##### TASK DATA #####

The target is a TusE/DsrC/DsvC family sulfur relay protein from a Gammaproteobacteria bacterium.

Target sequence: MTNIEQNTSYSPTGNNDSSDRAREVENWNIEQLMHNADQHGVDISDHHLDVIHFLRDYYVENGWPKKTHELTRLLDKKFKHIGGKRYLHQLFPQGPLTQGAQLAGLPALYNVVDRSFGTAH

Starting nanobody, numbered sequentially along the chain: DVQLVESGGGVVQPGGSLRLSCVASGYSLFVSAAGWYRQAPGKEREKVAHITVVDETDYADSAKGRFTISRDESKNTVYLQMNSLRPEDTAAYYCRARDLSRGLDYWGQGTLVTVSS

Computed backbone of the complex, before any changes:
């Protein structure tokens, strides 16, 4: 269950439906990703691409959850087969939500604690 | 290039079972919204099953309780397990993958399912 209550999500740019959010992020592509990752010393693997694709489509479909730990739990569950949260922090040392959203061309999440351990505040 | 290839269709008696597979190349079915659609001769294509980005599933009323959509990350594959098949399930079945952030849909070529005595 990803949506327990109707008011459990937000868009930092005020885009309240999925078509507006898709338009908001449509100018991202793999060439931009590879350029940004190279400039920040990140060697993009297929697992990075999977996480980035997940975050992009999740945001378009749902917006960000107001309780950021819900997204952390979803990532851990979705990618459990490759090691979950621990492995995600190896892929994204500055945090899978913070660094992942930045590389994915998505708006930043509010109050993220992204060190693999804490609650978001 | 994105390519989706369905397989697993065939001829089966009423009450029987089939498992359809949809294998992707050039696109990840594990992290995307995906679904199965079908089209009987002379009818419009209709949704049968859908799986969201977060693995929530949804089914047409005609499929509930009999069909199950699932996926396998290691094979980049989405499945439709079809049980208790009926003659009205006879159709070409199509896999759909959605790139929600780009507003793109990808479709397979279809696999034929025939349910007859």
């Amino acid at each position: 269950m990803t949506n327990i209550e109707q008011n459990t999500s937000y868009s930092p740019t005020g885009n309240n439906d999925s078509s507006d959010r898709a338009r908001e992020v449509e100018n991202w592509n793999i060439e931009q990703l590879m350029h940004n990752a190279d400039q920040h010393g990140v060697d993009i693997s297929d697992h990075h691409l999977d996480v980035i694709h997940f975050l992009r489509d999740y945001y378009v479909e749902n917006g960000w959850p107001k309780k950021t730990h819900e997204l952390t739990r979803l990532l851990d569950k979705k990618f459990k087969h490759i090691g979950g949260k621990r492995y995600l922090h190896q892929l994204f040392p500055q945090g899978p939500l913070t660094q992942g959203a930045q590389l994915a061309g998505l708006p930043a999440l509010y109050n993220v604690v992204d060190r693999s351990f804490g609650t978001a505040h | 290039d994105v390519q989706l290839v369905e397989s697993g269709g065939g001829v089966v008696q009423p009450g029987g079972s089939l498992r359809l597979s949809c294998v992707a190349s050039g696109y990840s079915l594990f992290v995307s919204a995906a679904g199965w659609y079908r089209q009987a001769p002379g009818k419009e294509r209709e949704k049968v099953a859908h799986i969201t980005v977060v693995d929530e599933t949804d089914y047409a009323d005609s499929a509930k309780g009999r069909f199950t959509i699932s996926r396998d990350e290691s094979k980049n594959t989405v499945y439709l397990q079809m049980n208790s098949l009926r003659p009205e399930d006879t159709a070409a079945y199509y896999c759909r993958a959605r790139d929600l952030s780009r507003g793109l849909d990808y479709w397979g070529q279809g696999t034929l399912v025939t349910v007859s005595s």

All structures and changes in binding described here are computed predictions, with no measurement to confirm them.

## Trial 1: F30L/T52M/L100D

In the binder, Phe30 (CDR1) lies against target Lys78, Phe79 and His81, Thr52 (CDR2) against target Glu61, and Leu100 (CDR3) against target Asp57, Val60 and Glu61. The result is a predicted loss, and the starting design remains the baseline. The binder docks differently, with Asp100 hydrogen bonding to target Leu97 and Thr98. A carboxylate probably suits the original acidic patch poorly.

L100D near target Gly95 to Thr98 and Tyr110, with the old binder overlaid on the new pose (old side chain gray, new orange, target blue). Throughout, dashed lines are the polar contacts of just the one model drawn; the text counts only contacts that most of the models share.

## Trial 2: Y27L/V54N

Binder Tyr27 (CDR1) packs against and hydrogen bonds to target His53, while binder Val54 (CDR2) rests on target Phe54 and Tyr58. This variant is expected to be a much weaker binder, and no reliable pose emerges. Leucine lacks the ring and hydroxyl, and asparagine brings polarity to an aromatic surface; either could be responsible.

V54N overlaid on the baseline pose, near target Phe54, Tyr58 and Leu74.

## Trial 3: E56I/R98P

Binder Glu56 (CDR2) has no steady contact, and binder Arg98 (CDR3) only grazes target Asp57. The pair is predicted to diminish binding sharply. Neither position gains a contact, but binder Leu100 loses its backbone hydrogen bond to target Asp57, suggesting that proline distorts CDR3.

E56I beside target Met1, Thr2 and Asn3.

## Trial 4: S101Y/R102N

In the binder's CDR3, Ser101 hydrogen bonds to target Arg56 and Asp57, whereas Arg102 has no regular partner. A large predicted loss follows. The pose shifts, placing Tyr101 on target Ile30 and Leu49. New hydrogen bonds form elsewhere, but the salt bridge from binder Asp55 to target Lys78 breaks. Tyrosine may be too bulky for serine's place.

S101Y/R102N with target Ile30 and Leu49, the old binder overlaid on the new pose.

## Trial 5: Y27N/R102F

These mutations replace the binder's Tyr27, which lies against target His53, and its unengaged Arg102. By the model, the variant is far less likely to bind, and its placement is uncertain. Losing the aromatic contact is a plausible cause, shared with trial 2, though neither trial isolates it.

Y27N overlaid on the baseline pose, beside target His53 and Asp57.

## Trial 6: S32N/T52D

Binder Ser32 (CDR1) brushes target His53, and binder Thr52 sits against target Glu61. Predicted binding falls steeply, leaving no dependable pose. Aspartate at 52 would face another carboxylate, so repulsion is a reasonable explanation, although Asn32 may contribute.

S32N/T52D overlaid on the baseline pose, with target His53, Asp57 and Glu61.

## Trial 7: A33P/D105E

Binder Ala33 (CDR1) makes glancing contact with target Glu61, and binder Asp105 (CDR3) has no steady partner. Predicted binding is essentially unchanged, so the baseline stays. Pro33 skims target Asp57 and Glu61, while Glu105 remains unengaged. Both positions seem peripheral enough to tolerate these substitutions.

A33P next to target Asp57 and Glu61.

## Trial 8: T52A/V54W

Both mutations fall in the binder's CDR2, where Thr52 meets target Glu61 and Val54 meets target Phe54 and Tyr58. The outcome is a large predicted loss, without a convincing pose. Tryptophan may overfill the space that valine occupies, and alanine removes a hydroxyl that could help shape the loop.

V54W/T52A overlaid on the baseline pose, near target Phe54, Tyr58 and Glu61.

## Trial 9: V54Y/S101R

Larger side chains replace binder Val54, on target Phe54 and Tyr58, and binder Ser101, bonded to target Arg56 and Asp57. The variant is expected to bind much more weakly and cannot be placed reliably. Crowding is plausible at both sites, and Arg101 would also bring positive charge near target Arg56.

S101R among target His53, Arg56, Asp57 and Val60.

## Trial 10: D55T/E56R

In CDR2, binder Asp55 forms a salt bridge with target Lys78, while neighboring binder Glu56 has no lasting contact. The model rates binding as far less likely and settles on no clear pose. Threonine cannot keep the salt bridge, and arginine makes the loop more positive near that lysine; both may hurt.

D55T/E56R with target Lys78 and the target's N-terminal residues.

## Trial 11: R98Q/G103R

#####

» TASK TO CARRY OUT:
Going back over the entries above, copy word for word every line from the one that has "## Trial 8: T52A/V54W" on through the one that has "## Trial 10: D55T/E56R".

» REPLY TO THE EXERCISE:
## Trial 8: T52A/V54W

Both mutations fall in the binder's CDR2, where Thr52 meets target Glu61 and Val54 meets target Phe54 and Tyr58. The outcome is a large predicted loss, without a convincing pose. Tryptophan may overfill the space that valine occupies, and alanine removes a hydroxyl that could help shape the loop.

V54W/T52A overlaid on the baseline pose, near target Phe54, Tyr58 and Glu61.

## Trial 9: V54Y/S101R

Larger side chains replace binder Val54, on target Phe54 and Tyr58, and binder Ser101, bonded to target Arg56 and Asp57. The variant is expected to bind much more weakly and cannot be placed reliably. Crowding is plausible at both sites, and Arg101 would also bring positive charge near target Arg56.

S101R among target His53, Arg56, Asp57 and Val60.

## Trial 10: D55T/E56R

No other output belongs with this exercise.